Results & Conclusion
Four themes were developed that characterize the process of role adoption: role commitment; simultaneous evocation of front and back stages; reflexivity; and visceral lingering. Our findings contribute to delineating the processes of role adoption that suggest specific conditions under which role play may or may not be beneficial, and how it can be taught and enhanced in health professional education. In doing so, the study draws attention to an under-researched form of RPG – a “social RPG” – grounded in interaction.
Introduction
The use of serious games has garnered increasing attention in research and practice in health professions education (HPE) (Olszewski & Wolbrink, 2017). Serious games are games developed with a pedagogical purpose and they can be conducted either in-person or online (Ellaway, 2016; Gleason, 2015; Olszewski & Wolbrink, 2017; Sader et al., 2021; Wang et al., 2016).
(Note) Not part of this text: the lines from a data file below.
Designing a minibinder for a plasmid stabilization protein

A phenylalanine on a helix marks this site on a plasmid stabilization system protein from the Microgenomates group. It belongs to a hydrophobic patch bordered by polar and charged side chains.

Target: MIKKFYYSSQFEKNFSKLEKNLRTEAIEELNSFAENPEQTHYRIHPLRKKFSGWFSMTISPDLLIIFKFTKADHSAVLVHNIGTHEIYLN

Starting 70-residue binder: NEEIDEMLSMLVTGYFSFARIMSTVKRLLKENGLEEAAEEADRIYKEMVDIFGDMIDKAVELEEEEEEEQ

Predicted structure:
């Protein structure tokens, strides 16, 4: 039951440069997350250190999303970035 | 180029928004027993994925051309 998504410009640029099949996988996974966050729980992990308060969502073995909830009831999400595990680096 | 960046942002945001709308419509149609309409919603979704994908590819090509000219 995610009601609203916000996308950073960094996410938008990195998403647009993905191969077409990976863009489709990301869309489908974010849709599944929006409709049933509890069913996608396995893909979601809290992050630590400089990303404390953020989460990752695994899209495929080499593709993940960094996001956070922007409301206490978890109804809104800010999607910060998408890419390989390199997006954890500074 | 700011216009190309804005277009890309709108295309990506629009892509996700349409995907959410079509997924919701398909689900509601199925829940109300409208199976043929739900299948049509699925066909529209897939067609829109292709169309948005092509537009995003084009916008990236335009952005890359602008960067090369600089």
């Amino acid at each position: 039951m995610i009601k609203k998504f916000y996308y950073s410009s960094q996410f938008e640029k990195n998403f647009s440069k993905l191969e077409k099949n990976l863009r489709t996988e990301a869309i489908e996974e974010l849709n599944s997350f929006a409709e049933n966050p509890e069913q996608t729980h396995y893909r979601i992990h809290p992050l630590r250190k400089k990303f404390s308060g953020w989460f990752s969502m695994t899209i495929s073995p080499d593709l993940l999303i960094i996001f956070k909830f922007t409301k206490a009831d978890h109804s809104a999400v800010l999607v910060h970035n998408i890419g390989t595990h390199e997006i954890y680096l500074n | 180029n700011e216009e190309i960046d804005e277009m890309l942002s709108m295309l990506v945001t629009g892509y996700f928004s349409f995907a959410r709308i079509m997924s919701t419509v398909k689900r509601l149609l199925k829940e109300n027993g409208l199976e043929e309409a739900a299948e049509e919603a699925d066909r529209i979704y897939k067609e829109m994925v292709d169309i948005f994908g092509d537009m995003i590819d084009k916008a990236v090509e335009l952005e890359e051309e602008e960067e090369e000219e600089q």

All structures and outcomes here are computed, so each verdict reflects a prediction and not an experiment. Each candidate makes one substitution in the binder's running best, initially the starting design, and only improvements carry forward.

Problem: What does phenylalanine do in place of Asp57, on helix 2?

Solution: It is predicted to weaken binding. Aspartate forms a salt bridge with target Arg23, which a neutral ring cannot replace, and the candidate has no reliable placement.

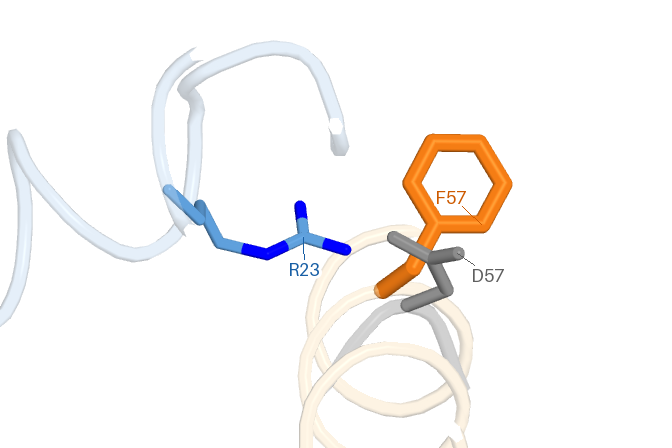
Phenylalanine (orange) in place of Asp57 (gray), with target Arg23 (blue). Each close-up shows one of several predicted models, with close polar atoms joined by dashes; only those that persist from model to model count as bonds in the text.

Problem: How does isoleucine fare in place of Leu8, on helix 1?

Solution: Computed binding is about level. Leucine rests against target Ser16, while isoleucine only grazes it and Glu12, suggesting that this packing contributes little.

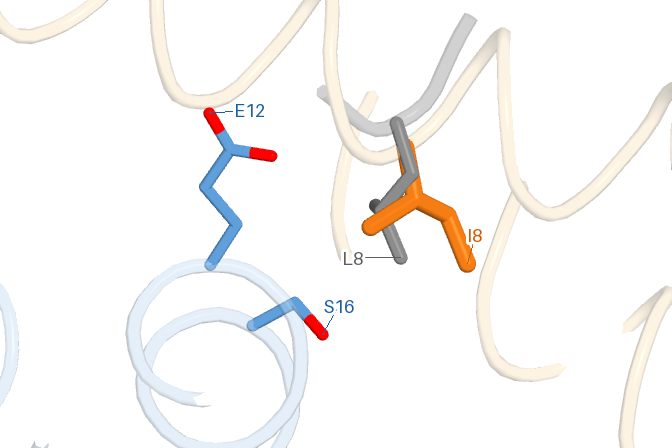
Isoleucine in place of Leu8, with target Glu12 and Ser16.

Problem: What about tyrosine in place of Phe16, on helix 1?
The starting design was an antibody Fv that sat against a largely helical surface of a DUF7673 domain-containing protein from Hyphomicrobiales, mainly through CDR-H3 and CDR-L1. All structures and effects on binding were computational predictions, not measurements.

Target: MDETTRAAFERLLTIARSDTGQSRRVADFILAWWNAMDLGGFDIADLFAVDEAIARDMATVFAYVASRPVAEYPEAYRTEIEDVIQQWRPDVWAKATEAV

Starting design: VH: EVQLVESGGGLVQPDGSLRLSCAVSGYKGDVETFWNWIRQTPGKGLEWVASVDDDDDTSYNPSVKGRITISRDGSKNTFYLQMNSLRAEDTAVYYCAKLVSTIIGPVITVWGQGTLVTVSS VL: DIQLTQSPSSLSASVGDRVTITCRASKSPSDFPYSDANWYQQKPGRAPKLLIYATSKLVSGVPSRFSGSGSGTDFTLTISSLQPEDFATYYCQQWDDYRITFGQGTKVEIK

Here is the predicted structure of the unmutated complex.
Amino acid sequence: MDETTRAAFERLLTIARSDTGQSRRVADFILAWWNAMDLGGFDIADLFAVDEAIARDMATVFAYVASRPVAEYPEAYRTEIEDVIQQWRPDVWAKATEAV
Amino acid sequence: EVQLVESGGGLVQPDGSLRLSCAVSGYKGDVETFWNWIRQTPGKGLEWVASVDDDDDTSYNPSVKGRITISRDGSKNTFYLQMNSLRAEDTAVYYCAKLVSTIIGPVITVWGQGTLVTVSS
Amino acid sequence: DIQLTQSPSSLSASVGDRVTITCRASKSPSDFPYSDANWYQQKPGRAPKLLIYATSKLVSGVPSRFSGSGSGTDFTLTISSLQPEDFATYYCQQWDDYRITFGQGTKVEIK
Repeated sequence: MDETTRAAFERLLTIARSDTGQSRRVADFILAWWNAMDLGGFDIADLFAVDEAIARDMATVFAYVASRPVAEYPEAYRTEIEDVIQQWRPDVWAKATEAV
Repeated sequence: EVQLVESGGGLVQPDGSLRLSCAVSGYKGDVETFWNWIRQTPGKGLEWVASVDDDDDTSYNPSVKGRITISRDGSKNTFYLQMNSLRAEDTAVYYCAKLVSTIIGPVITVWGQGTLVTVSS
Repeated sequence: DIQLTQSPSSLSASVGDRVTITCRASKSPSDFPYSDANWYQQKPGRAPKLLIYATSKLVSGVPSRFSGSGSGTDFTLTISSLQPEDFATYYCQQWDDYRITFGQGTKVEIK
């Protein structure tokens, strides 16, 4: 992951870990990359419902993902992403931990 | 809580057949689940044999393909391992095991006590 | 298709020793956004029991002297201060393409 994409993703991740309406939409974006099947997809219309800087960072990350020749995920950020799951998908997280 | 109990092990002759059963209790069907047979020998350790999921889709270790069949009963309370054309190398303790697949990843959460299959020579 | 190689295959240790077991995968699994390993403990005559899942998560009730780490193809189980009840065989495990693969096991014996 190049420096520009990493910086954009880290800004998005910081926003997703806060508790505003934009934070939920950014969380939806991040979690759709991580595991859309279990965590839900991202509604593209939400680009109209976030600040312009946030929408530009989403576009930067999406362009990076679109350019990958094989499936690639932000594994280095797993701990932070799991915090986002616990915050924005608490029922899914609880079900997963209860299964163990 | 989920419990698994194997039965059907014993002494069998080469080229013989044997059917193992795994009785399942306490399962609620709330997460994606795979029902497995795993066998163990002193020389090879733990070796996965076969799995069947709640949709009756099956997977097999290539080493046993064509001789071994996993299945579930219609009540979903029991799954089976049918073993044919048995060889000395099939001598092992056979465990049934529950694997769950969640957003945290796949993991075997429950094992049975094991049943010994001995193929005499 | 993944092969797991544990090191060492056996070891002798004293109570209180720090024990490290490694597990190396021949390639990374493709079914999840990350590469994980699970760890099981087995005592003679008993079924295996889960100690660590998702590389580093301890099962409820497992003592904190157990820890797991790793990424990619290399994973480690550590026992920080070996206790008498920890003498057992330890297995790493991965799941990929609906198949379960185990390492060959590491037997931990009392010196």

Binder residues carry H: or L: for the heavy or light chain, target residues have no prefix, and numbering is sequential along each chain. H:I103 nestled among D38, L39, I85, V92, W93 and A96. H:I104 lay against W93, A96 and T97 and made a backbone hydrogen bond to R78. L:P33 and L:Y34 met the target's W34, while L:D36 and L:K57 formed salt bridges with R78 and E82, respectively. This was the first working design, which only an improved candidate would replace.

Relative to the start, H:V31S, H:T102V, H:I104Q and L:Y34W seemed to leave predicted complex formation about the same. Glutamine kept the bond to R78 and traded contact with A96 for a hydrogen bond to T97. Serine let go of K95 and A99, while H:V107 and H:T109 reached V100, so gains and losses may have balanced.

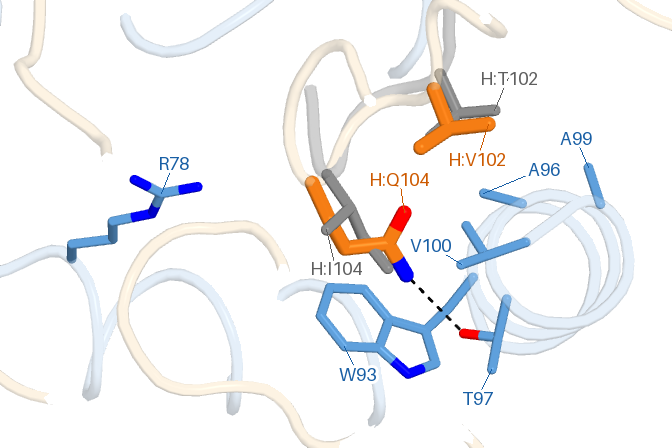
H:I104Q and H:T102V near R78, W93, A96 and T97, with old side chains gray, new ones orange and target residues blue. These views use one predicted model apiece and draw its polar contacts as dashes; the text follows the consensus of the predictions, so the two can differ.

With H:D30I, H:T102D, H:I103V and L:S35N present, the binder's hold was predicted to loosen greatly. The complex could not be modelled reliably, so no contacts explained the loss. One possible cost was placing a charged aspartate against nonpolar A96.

They have been shown to lead to higher satisfaction for learners by allowing them to learn new skills in a safe and interactive environment (Cook et al., 2011; Ellaway, 2016; Gleason, 2015; Olszewski & Wolbrink, 2017; Sader et al., 2021). Such an approach has been taken to teach communication skills in medical education, and other skills that focus on relating to others (Aboushawareb et al., 2025; Gelis et al., 2020; Nestel & Tierney, 2007). Serious games vary in design. One particular design that is gaining more attention is the role-playing game (RPG) (Gelis et al., 2020; Nestel & Tierney, 2007). An RPG is defined as a serious game that puts emphasis on the interactions between the participants and the different roles each participant represents in different game settings (Nestel & Tierney, 2007). RPGs are designed to foster a safe environment that allows the participating healthcare professionals and trainees (HCP/Ts) to learn an array of skills through first-person interactions (Baile & Blatner, 2014; Billings, 2012; Dickson et al., 1991; Lateef, 2010). The medical skills that are targeted by RPG-based training interventions in HPE vary from being specific, such as interviewing patients, to being more general, such as engaging emotions as well as communication skills with patients, families, and other HCP/Ts (Baile & Blatner, 2014; Billings, 2012; Dickson et al., 1991; Lateef, 2010). RPGs have been reported to be used most commonly in teaching communication skills to HCP/Ts (Nestel & Tierney, 2007). Although this approach to medical education has been gaining increasing interest, little is known about the processes by which HCP/Ts participating in RPG actually adopt roles or seek to adopt roles. Such knowledge is important to understand how learning occurs through role play games in order to provide specific educational guidance to optimize their use in HPE.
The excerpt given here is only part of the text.